Beaujeu respire la Camargue arlésienne. « Nous avons tout fait pour maintenir les équilibres en place depuis le début du siècle précédent, observe Pierre Cartier, que cinq générations ont précédé à la tête du domaine. En plus de la vigne, nous cultivons encore des céréales comme le riz, des luzernes et des fourrages de prairies naturelles. » De cette polyculture découlent des pratiques culturales propres à la région. Après les vendanges, les 27 hectares du domaine sont submergés avec l’eau du Rhône grâce au réseau de canaux utilisé pour inonder les rizières. Une technique qui permet de lutter contre les remontées de sel et qui isole les pieds de vigne des insectes et autres parasites. Après avoir replanté et restructuré le vignoble, au milieu des années 90, Pierre Cartier a mis l’accent sur la vente en bouteilles qui absorbe aujourd’hui la majeure partie de sa production.

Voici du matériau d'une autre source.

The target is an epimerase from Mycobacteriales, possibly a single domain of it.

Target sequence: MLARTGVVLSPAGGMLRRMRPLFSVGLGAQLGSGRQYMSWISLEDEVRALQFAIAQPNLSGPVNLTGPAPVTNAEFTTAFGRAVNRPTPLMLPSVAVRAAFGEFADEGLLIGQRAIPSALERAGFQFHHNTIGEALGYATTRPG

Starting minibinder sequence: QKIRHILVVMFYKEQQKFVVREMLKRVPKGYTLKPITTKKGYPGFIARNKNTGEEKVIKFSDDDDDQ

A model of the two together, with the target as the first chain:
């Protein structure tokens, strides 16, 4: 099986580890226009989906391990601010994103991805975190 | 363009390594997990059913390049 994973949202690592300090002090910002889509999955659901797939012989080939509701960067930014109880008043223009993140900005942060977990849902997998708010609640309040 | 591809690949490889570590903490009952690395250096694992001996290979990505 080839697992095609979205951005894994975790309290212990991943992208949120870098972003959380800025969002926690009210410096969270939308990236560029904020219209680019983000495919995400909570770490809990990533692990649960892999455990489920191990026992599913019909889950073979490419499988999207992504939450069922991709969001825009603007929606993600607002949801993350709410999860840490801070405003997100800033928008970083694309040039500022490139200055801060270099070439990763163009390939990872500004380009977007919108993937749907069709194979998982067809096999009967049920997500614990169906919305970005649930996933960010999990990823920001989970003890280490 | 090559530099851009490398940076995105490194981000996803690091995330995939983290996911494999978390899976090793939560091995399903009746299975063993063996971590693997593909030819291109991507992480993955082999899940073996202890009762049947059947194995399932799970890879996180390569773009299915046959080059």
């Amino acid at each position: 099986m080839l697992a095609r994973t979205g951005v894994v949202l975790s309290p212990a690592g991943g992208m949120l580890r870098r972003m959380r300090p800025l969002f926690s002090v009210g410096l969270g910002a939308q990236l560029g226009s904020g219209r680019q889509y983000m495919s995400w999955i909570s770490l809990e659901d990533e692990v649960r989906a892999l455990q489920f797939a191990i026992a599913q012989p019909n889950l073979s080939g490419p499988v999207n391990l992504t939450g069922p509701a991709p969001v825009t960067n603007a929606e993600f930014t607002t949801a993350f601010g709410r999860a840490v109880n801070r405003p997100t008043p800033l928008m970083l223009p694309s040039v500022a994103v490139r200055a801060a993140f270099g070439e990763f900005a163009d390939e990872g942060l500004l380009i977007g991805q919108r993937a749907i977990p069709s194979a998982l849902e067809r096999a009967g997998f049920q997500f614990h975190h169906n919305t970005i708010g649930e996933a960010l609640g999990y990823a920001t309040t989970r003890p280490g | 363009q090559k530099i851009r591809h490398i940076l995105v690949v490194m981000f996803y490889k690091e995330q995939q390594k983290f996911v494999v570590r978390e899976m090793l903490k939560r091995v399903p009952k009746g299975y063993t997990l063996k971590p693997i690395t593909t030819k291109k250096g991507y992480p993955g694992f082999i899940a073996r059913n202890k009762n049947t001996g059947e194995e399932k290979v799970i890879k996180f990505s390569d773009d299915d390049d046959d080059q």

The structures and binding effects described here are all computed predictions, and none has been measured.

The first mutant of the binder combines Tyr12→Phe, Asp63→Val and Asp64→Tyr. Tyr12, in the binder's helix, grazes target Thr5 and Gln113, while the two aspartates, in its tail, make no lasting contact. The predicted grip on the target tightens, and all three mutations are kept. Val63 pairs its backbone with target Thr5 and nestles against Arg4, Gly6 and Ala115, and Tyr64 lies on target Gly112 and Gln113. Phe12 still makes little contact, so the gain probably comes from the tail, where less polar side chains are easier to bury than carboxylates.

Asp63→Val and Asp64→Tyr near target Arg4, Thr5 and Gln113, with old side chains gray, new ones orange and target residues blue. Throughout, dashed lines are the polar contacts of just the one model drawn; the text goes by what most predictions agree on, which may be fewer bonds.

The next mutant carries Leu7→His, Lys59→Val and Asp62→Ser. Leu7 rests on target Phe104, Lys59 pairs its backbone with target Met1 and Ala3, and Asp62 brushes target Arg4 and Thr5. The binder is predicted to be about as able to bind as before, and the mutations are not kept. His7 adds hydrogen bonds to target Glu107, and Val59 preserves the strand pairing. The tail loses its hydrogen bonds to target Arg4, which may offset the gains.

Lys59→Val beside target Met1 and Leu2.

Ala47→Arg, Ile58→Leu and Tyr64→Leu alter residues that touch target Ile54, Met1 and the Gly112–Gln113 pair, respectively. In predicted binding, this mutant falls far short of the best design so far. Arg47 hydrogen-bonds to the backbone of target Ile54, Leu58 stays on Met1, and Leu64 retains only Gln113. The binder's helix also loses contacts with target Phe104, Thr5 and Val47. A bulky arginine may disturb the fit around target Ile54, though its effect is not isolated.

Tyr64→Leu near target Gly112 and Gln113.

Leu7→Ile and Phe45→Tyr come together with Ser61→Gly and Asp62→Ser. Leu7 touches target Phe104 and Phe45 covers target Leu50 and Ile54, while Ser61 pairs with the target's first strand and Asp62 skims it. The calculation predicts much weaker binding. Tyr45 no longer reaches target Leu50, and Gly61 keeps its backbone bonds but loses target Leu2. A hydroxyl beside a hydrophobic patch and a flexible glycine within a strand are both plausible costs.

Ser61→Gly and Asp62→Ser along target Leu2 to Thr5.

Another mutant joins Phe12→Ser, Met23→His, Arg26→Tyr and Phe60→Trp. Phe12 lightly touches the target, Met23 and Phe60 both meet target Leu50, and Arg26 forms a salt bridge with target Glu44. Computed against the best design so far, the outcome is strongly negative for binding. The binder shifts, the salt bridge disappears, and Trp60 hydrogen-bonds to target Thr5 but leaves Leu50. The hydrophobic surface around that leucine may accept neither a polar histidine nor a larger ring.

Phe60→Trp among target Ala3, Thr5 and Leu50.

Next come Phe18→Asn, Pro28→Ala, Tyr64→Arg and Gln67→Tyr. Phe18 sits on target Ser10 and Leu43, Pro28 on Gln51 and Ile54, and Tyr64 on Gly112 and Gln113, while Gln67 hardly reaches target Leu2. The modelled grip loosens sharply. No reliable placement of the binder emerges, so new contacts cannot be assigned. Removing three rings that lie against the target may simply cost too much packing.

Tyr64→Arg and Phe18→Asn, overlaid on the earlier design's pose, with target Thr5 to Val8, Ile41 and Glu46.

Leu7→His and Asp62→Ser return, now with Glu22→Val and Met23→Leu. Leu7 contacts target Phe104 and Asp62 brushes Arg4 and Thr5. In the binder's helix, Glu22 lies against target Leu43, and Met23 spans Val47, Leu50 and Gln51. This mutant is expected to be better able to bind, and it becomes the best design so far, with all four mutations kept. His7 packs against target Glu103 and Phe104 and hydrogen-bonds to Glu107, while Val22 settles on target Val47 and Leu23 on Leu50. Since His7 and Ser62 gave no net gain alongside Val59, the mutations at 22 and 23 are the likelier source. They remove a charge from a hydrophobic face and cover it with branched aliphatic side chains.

Pour augmenter encore la voilure, le vigneron vient d’investir dans la construction d’un caveau ultramoderne : 120 mètres carrés de bâtiment écoconçu. Il abrite sa gamme de vins d’IGP Bouches-du-Rhône Terre de Camargue ainsi que son riz, blanc et rouge, qui bénéficie également de l’IGP Riz de Camargue, et toute une collection de produits du terroir. Les vins et les huiles d’olive du Mas de Gourgonnier, produits en appellation Les Baux-de-Provence, autre propriété de la famille Cartier, sont également proposés. À Beaujeu, le rouge du domaine, 100 % marselan (7 €), rond et gourmand, offre une trame de fruits rouges soulignée d’épices. Un cran au-dessus, la cuvée Vincent 2016 (8,20 €) issue du même cépage gagnera en souplesse d’ici un à deux ans. Le rosé Pauline 2017 (6,70 €), 100 % caladoc, est un bel exemple de ce que donne la couleur dans ce vignoble. Dominé par les fruits rouges, il s’arrondit au palais où il s’aiguise d’une belle fraîcheur. Il sera du plus bel effet sur un thon rouge de Méditerranée.